The recent pullback in the financial sector and ongoing weakness in renewable energy is giving dividend investors a chance to buy some top stocks at undervalued prices.
CIBC
CIBC (TSX:CM)(NYSE:CM) trades near $148 per share at the time of writing compared to the 2022 high of $167.50. Investors can now pick up the stock for less than 10.5 times trailing 12-month earnings and get a 4.3% dividend yield.
CIBC has done a good job in recent years of diversifying the revenue stream through acquisitions in the United States that are focused on commercial banking and wealth management. The bank is still heavily reliant on the Canadian housing market, so a big plunge in house prices would likely hit CIBC harder than its domestic peers. That being said, the supply shortage in the Canadian residential housing segment will likely keep prices elevated, even as higher mortgage rates temper demand. Some homeowners will get a shock when they have to renew their mortgages, but a flood of defaults is unlikely, and CIBC has a significant capital cushion to ride out any turbulence.
Additional downside in the bank sector could be on the way in the near term, as the market tries to digest the impact of the bond yield inversions and rising interest rates. That being said, any meaningful weakness in CIBC’s share price from this level should be viewed as an opportunity for buy-and-hold dividend investors to pick up the stock.

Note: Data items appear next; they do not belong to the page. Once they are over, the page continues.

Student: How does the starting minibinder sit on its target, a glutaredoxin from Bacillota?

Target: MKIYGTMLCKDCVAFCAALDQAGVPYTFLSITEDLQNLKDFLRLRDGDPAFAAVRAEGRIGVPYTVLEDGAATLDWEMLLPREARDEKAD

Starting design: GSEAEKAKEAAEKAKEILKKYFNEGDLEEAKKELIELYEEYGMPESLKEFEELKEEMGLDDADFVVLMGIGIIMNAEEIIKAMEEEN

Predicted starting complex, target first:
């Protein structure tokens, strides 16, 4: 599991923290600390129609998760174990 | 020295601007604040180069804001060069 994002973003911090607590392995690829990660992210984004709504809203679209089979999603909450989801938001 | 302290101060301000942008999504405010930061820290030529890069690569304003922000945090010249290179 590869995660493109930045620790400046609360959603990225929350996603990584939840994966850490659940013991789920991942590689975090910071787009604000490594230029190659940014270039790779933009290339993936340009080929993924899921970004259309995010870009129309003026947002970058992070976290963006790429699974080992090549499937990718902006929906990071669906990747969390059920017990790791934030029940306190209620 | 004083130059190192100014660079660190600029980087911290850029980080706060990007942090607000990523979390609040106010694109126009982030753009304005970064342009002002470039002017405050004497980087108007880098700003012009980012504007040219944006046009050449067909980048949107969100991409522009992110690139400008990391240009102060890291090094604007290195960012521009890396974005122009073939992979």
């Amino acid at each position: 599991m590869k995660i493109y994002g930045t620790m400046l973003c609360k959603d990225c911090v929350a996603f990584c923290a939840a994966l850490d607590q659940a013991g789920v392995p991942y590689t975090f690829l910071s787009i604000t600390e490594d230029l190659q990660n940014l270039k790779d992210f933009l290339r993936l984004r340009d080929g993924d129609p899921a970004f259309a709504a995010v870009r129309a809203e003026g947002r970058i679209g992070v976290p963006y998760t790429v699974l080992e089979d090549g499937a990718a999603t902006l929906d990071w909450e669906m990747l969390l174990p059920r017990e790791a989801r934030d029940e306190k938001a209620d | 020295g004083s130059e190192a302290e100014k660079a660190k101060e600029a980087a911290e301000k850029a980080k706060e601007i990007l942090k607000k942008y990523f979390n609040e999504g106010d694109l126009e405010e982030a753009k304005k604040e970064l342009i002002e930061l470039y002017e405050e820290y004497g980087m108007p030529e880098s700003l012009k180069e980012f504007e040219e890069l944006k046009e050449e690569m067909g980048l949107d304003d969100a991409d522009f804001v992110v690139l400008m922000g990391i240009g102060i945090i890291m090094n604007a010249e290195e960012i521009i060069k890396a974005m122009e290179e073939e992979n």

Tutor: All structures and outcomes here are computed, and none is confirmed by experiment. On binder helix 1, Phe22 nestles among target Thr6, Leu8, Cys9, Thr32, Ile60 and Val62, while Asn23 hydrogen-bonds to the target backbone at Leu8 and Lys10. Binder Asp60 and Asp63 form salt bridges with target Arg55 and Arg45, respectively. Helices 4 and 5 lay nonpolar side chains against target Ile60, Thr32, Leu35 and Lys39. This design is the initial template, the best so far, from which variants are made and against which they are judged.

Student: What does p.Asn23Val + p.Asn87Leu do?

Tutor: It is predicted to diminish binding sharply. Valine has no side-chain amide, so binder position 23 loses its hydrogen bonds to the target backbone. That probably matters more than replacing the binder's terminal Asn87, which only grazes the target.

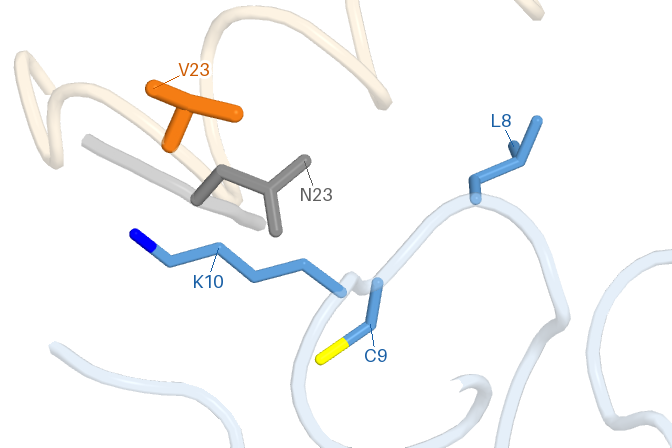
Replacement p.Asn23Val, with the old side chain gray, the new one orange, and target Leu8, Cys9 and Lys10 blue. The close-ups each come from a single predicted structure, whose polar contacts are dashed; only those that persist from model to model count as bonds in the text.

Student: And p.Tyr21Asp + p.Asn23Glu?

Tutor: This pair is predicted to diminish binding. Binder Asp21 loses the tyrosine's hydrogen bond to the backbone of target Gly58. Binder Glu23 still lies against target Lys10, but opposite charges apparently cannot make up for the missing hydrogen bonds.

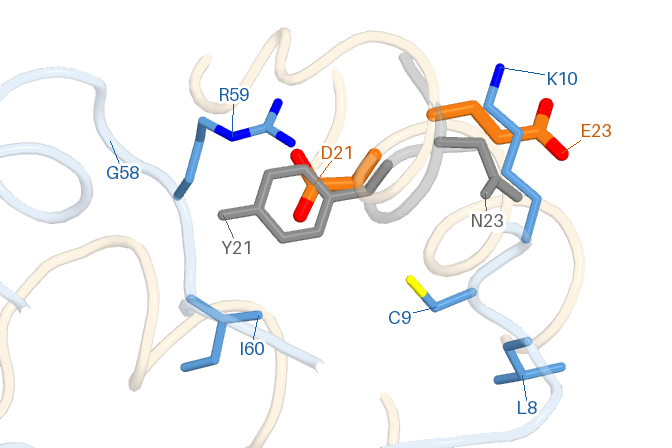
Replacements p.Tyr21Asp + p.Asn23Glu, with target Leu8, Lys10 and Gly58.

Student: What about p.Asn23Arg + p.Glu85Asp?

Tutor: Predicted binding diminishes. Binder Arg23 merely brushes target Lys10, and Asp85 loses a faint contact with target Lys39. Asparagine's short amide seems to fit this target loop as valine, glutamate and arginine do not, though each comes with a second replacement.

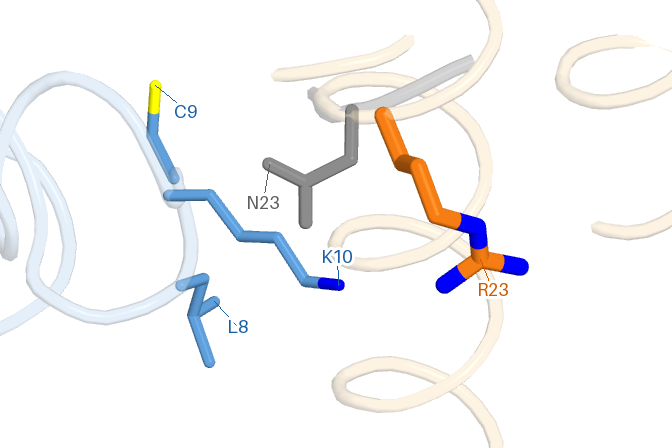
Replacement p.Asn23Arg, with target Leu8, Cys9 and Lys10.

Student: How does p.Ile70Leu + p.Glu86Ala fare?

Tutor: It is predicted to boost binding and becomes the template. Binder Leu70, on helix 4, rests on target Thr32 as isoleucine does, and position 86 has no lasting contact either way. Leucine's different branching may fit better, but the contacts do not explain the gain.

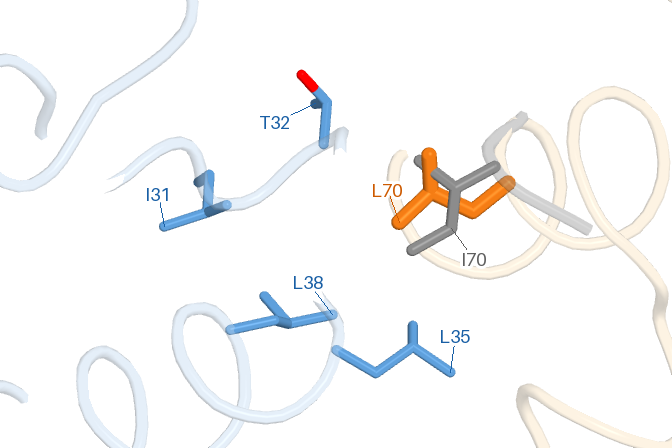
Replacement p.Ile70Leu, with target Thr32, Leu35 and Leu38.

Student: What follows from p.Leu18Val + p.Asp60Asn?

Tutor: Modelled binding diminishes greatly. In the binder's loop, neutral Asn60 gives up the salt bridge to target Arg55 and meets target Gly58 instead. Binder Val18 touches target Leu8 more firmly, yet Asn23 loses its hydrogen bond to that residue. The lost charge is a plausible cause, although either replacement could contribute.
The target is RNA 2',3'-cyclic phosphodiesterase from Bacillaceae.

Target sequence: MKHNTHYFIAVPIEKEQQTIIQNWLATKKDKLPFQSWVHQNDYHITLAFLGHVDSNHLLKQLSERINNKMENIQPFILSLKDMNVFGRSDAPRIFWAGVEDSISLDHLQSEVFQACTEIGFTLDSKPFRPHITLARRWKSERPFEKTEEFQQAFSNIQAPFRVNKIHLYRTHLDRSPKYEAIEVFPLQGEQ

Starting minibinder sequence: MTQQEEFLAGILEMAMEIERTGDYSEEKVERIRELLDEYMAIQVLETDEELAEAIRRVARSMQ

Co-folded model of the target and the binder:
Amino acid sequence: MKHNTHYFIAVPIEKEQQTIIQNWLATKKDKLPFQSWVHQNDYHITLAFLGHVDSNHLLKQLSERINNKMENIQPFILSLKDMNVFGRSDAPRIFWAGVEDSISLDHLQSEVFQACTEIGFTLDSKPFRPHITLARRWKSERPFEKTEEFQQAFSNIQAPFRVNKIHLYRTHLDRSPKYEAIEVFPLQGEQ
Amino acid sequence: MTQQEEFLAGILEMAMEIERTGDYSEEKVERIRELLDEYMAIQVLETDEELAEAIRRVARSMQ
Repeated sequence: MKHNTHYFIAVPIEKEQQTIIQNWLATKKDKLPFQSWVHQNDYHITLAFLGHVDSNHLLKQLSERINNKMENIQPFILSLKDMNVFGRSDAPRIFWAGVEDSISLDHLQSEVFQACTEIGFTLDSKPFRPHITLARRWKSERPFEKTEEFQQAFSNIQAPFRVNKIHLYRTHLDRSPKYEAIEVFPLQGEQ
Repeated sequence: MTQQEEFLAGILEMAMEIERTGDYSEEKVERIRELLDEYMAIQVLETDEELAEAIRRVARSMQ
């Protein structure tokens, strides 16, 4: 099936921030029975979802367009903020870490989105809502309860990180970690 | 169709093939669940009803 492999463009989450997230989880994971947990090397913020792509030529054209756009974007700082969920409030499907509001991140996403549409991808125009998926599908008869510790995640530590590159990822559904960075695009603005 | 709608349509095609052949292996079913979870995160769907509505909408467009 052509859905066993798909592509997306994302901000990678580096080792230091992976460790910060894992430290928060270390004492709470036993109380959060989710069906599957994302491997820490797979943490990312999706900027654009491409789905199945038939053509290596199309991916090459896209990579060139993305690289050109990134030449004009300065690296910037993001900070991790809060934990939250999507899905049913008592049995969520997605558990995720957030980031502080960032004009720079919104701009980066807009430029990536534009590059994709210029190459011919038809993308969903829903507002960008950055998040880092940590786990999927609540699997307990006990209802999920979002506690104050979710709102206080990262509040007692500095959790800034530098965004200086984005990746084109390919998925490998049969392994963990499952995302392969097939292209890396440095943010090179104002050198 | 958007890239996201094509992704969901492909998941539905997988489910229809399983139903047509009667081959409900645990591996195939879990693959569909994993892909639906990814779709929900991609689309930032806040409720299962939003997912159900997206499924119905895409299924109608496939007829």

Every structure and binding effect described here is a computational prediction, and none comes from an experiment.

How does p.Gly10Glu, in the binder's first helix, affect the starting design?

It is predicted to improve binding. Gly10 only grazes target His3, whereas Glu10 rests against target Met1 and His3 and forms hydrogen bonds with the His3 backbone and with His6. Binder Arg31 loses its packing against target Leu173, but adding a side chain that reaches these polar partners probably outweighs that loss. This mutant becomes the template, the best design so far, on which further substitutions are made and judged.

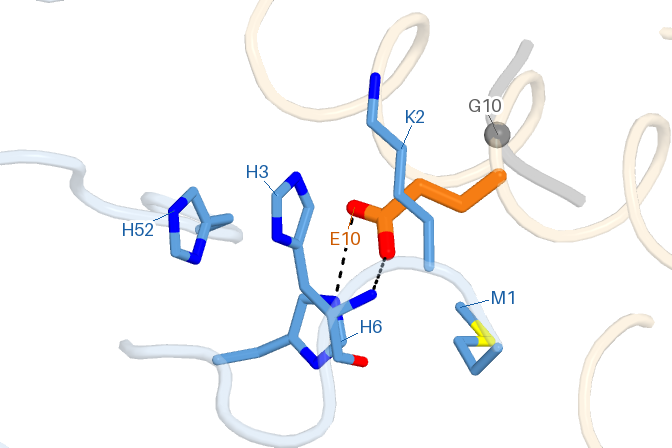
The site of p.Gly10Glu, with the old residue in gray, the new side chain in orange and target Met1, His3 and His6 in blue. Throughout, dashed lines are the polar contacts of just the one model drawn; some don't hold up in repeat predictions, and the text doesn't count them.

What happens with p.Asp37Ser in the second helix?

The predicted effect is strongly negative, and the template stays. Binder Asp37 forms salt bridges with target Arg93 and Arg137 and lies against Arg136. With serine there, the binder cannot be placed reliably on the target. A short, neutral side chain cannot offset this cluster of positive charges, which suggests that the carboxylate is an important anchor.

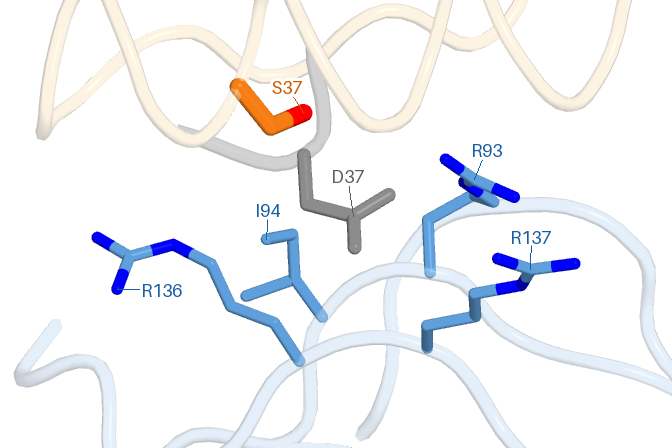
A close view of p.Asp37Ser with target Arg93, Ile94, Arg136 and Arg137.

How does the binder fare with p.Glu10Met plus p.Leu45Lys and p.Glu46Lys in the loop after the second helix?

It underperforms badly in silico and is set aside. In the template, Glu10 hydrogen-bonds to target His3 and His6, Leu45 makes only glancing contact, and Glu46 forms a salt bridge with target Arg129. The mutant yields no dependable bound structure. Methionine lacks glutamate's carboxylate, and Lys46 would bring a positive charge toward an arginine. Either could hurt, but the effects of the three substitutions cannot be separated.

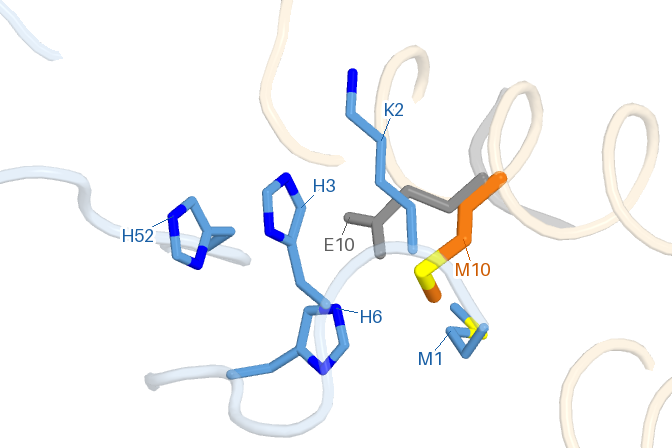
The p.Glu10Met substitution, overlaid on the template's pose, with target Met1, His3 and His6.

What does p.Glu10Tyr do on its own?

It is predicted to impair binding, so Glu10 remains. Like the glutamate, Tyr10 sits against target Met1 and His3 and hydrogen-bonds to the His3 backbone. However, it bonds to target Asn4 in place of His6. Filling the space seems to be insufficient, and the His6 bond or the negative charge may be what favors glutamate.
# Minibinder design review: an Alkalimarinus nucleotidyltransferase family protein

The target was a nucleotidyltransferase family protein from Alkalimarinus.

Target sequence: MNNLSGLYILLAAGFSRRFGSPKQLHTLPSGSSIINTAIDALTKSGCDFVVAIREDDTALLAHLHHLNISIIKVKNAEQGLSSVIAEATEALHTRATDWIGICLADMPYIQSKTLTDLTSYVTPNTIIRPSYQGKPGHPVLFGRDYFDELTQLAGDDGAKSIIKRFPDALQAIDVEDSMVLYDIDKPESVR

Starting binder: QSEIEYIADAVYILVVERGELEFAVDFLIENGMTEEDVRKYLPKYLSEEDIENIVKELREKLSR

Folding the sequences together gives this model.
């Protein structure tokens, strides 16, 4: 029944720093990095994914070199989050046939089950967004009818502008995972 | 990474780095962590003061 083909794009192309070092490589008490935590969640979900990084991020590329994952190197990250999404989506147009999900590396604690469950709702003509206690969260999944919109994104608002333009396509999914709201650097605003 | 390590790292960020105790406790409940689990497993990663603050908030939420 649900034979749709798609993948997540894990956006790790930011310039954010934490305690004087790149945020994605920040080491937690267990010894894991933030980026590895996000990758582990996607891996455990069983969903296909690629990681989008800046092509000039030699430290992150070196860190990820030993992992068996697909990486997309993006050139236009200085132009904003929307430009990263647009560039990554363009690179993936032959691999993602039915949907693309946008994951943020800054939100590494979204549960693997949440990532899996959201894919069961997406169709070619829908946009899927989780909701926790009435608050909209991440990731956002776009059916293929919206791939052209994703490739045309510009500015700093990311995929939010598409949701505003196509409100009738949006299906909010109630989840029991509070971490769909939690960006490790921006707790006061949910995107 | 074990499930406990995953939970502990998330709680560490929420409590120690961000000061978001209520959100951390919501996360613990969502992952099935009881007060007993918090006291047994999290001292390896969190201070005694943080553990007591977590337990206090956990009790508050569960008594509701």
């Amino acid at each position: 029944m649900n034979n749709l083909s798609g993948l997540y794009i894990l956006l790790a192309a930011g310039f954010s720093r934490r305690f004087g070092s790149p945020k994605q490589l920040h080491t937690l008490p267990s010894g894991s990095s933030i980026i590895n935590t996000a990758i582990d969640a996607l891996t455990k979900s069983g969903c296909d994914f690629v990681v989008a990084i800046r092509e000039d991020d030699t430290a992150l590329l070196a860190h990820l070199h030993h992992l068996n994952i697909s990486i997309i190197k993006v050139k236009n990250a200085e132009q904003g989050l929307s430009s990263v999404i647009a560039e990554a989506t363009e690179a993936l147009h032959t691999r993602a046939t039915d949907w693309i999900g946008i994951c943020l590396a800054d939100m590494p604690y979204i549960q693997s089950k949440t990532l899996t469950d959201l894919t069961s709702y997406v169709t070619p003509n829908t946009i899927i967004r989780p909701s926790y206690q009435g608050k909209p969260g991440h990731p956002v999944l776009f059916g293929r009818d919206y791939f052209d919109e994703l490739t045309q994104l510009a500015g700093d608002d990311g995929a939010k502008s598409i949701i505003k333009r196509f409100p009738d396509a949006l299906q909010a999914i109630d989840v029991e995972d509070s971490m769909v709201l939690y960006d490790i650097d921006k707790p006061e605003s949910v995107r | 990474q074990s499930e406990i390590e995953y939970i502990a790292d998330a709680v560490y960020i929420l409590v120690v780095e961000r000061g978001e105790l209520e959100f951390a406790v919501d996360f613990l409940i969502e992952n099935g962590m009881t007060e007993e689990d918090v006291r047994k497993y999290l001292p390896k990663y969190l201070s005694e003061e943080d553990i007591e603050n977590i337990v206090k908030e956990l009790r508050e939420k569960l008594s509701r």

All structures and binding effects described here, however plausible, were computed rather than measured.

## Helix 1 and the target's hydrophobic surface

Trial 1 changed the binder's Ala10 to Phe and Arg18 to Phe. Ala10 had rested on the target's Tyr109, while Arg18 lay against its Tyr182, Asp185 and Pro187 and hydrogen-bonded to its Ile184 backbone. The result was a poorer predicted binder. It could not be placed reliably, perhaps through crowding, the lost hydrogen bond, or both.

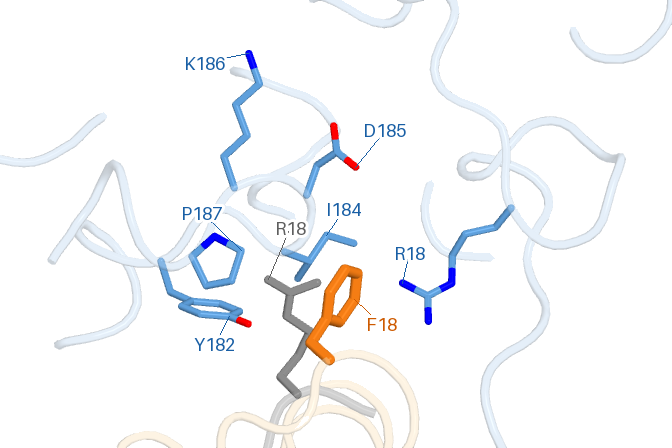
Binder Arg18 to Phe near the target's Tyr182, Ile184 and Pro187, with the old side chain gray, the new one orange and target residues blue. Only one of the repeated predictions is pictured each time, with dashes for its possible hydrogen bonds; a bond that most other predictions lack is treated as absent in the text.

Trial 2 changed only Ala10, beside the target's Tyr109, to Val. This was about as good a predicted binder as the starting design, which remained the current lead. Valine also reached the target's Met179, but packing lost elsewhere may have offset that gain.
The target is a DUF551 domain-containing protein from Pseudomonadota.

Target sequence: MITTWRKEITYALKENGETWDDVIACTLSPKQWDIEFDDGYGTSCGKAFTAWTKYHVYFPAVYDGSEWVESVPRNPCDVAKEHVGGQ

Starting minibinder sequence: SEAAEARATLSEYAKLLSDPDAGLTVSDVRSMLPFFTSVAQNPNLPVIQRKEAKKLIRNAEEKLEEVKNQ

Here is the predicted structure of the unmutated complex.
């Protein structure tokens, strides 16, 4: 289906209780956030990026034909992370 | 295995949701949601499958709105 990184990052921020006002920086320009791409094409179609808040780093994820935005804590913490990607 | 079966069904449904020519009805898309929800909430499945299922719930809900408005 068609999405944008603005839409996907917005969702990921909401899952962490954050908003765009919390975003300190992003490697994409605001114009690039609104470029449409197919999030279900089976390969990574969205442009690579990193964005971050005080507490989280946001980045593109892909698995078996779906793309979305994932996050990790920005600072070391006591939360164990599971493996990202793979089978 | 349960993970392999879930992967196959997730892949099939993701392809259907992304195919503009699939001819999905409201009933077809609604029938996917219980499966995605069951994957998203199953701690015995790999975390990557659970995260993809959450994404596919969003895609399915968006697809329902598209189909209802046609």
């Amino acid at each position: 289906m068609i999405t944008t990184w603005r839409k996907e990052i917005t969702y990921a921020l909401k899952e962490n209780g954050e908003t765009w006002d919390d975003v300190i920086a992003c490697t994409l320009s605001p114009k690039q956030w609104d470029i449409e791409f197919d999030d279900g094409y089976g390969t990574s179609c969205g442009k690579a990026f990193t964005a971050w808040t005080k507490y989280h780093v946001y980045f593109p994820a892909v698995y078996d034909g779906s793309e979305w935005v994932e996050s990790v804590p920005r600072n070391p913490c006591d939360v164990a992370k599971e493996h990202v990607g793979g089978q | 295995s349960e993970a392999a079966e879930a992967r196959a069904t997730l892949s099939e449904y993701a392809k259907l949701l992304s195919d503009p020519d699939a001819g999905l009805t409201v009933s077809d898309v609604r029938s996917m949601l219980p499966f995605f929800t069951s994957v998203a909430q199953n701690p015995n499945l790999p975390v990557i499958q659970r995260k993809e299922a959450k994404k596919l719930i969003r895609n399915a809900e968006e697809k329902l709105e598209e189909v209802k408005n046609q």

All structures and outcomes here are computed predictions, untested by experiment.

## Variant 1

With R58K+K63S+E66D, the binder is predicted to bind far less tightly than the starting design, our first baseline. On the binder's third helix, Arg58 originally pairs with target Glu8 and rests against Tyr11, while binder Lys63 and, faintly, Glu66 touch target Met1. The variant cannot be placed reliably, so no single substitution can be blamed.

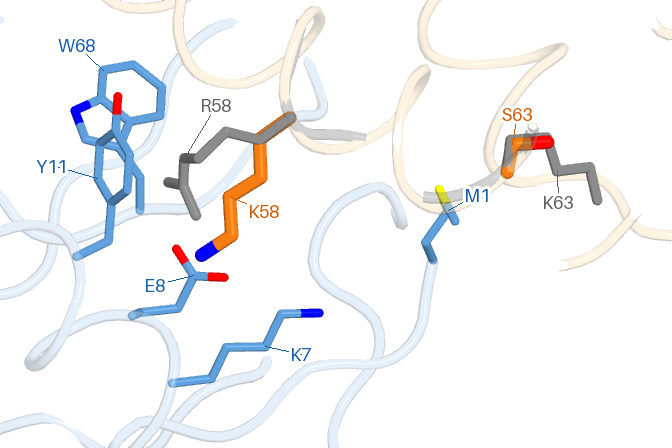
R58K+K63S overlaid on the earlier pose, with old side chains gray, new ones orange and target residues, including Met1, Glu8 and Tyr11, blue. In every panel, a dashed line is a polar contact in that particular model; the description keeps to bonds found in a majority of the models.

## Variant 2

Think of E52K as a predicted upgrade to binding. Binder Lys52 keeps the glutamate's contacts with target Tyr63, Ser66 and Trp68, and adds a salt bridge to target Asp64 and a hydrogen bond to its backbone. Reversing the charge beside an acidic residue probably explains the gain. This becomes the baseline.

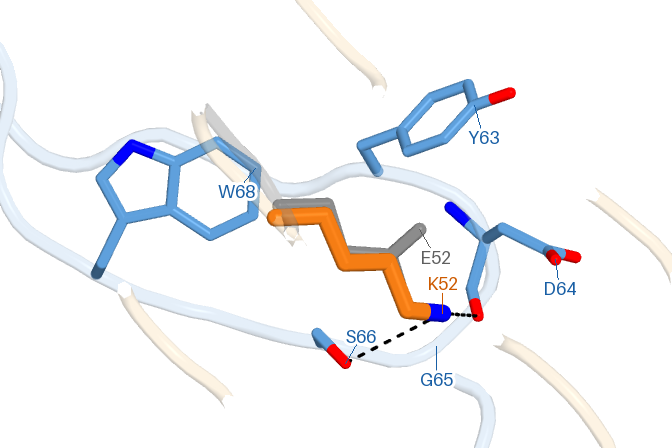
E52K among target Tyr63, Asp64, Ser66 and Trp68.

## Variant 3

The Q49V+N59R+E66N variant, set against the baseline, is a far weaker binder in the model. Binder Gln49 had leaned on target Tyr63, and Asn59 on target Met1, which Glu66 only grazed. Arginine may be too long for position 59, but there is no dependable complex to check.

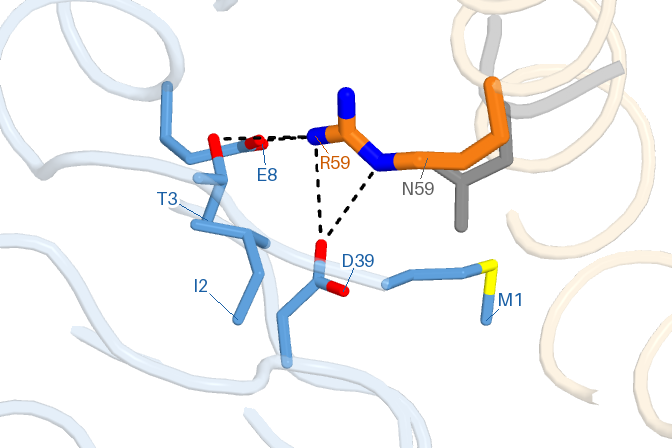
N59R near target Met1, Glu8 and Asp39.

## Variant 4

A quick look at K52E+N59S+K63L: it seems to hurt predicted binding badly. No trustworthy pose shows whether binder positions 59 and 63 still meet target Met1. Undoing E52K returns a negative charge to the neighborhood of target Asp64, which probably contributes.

CIBC raised its dividend by 10% late last year. Another generous increase is likely on the way for 2023.
TransAlta Renewables
TransAlta Renewables (TSX:RNW) had a rough run in 2021. The company saw revenue take a hit after an unplanned outage at a gas-fired power plant, and the discovery of faulty foundations supporting 50 wind turbines. The issue at the power plant has been resolved and TransAlta Renewables has provided cost and timeline guidance on the repair of the wind turbines at the Kent Hills sites in New Brunswick.
These issues combined with a general selloff in renewable energy stocks last year sent the share price down from $23.50 in early 2021 to as low as $16. The stock is back up to $19 at the time of writing but still looks cheap.
Why?
TransAlta Renewables expects 2022 adjusted EBITDA to be 9% higher than 2021 at the midpoint of its guidance, supported by the full operation of the power plant that had issues last year and the addition of revenue from new acquisitions and completed growth projects.
Even with all the operational challenges, TransAlta Renewables still generated adjusted EBITDA in 2021 that was similar to the previous year.
The distribution should be safe. Investors who buy now can pick up a 4.9% dividend yield.
The bottom line on cheap dividend stocks to buy today
CIBC and TransAlta Renewables pay attractive dividends and trade at prices that look undervalued. If you have some cash to put to work in a self-directed TFSA or RRSP portfolio focused on dividends, these stocks deserve to be on your radar.